Maybe this has been beaten to death already, but I really would love to hear others opinions about this.

For breakfast, all my life, I've eaten egg white omelets with orange juice or had a granola bar or two in the morning before running out the door. Now that I have settled in, I would like to start eating Cheerios I've already tried Honey Nut Cheerios and I'm hooked. But how healthy, really, is Cheerios as part of a healthy diet and exercise routine? Or what do you consider the healthiest store-bought breakfast cereal??

tjlhb 04-25-2010 09:44 PM

Re: cheerios anyone?
The original style plain Cheerios is healthier than the Honey Nut or other sweetened varieties. In general, the healthier cereals are whole grain cereals with high fiber and the least added sugars and sweeteners.

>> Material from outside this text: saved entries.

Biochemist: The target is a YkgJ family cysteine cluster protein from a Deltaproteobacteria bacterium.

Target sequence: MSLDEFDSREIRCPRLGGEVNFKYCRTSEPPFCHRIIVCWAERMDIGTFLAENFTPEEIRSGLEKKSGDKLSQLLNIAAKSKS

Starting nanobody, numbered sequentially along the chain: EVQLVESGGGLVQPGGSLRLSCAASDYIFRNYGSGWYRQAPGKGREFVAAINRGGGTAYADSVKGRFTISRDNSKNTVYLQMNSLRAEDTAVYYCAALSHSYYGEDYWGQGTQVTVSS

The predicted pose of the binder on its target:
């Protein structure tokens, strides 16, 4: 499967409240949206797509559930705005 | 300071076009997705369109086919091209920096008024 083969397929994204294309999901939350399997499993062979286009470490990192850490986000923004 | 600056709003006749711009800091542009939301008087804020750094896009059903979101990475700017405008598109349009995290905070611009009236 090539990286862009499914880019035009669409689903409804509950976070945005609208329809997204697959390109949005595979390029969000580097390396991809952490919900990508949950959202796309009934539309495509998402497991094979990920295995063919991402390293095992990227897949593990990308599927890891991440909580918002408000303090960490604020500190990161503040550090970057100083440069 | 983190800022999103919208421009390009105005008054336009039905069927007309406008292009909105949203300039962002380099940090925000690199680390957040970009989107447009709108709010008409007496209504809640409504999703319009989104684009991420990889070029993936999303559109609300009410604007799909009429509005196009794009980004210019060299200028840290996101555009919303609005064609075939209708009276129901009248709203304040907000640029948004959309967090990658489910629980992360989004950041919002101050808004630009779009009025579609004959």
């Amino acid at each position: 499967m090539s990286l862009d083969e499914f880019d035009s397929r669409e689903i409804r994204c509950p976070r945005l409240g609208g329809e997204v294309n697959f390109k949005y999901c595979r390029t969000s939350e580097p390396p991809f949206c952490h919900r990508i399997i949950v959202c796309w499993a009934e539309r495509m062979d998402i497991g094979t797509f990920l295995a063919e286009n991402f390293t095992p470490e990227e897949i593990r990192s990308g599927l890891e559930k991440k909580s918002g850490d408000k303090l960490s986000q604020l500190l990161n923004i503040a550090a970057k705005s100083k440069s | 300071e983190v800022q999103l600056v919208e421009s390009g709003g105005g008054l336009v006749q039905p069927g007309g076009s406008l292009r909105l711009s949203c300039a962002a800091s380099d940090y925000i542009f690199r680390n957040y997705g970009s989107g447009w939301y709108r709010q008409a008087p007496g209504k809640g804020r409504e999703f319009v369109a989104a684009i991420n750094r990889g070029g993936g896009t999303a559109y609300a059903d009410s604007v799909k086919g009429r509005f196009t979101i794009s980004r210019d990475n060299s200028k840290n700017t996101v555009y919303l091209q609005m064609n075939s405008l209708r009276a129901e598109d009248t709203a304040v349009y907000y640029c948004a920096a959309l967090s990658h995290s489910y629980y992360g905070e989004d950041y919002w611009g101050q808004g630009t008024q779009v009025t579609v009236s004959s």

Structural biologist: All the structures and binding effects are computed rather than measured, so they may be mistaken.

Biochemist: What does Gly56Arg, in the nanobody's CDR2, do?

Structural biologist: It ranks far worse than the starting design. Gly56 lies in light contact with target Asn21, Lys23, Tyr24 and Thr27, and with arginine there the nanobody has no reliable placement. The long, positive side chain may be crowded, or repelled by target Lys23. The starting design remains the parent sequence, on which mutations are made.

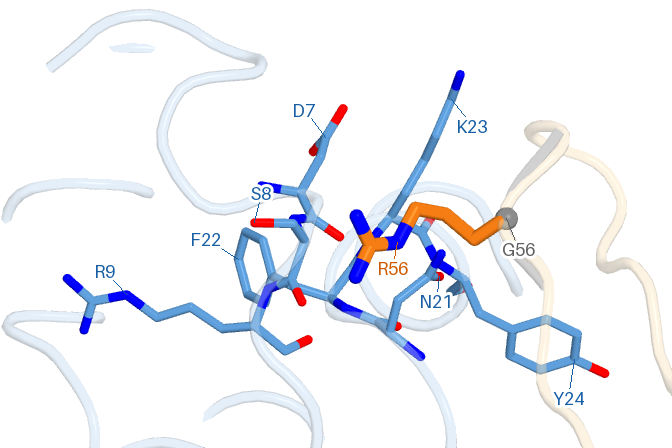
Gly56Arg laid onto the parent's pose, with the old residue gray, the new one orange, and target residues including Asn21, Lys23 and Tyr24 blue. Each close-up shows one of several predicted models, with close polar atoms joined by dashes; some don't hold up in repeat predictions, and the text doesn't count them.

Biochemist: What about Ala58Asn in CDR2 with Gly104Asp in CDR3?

However, many dry cereals have high glycemic indexes, so they not be too good if you have blood sugar control problems or pre-diabetes or diabetes, or want something to keep you full for a longer period of time. Plain oatmeal is likely a better choice if this is a concern for you.

JohnR41 04-26-2010 11:05 AM

Re: cheerios anyone?
I agree with tjlhb that oatmeal is a good choice. Oat groats or steel cut oats is even better if you don't overcook them. The instructions on the package usually call for overcooking because it's not really about health, it's about destruction. :-)

If you decide to use regular oatmeal, go for the slow cooking Old Fashioned Oats. Not much cooking is needed because they already steamed it and smashed it through steel rollers.

Steel cut oats is what I use. It's a healthy choice if not overcooked. That means it should be a little chewy when you eat it (not mush).

About Cheerios: Cheerios is made from oats so it sounds like it should be healthy. And the front of the box probably states that it's "Whole Grain". Right? But Cheerios is made from flour. If you take a whole grain and grind it into flour, it's not whole anymore. Therefore, it gets absorbed into your system faster. Faster absorption means it gets digested faster. You need an intact whole grain (minimal processing) that will be digested slowly. Then it's more likely to keep your blood sugar steady and keep you satisfied longer.

Processed foods are not about health. To the extent they are processed, they are nutritionally degraded. Always look for whole unprocessed foods or minimally processed foods.